First Movement: “He protested all his life long”
The first movement of “Mrs. Meyers” is a quatrain stanza and has Mrs. Meyer speaking directly about her husband. Without identifying him by name, she simply begins, “He protested all his life long.” And the reader will remember that he did, indeed; his little drama’s raison d’être is to expound on the grounds for his complaint.
Mrs. Meyers reports more specifically about her husband’s protest: “the newspapers lied about him villainously.” Of course, neither the doctor nor his wife offer any details regarding those reports. But her husband always contended that he was only trying to help Minerva Jones, the pregnant poetess, by aborting her baby.
Second Movement: “Poor soul so sunk in sin he could not see”
After explaining Doctor Meyers’ position on his situation, Mrs.
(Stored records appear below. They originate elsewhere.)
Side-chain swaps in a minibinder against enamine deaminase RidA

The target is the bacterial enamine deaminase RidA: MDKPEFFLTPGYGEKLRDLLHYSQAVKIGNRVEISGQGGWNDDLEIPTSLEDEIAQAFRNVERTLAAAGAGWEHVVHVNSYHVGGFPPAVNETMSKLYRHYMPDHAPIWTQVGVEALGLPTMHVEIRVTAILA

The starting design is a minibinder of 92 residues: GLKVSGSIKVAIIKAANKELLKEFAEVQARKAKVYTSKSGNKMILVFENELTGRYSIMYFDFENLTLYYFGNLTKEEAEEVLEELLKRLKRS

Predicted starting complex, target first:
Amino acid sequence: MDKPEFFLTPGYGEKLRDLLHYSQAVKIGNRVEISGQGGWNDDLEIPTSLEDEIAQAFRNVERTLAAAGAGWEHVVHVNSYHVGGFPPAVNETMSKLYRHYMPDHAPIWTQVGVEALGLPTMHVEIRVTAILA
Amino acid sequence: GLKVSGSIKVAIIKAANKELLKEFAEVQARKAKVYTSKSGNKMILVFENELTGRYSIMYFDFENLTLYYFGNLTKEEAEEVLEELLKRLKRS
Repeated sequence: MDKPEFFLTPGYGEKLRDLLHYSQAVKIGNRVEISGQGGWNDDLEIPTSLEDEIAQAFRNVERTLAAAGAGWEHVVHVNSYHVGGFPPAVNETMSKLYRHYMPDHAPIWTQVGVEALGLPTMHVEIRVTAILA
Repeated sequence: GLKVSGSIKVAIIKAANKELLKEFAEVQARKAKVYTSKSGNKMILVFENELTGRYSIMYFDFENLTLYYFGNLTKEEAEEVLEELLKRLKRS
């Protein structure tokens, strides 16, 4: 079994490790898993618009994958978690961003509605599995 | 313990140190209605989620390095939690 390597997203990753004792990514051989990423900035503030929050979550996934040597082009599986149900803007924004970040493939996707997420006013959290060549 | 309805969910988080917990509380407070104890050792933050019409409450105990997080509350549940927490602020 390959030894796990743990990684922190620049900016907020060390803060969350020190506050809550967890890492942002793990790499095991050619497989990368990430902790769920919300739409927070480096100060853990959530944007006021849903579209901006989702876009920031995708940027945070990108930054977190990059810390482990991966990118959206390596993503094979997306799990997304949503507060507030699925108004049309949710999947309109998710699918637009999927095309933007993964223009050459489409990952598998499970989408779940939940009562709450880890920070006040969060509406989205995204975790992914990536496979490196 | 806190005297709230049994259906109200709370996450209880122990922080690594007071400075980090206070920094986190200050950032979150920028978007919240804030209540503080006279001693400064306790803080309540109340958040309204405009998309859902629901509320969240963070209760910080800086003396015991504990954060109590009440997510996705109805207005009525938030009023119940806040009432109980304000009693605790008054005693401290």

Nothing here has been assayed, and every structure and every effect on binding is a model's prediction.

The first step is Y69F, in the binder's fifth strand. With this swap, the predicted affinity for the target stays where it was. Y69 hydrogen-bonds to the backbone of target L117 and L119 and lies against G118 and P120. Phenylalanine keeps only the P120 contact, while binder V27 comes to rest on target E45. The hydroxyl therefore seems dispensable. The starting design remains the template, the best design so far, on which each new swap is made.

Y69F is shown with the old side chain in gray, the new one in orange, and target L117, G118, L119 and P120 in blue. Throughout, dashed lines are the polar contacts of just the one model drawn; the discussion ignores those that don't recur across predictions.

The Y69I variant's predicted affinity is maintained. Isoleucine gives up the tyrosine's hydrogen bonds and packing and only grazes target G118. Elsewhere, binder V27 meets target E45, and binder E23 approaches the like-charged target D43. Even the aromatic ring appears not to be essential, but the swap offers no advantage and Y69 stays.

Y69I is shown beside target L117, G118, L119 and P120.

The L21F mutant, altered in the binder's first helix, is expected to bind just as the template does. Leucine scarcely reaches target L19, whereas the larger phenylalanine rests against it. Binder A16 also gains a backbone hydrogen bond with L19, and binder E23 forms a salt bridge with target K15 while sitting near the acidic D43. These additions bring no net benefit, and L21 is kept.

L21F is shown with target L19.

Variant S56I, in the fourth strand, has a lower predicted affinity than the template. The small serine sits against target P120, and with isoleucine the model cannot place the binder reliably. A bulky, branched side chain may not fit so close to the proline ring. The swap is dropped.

Meyers reveals her philosophical, religious view of his problem: she believes that he committed a crime by murdering that unborn child, and despite her sorrow and sympathy for him, she knows that those who commit such atrocities must be held accountable for breaking “the law human and divine.”
She calls him a “poor soul,” for he was obviously blind to his grave error. He spent his lifetime trying to justify his complicity in committing a sin that in no way can be justified.
Third Movement: “And then one night, Minerva, the poetess”
Finally, Mrs. Meyers offers a piece of advice to the “passers by” who might be listening to her account. She tells them that if they would live a tranquil and peaceful life, they must “Love God and keep his commandments.”
She calls her advice “an ancient admonition,” which gives its import the weight of truth. She had lived with a man who was basically a good soul but who allowed his good judgment to be averted in order to appease a foolish woman. She has seen the sorrow that results from failing to follow the ancient law of karma, of reaping and sowing.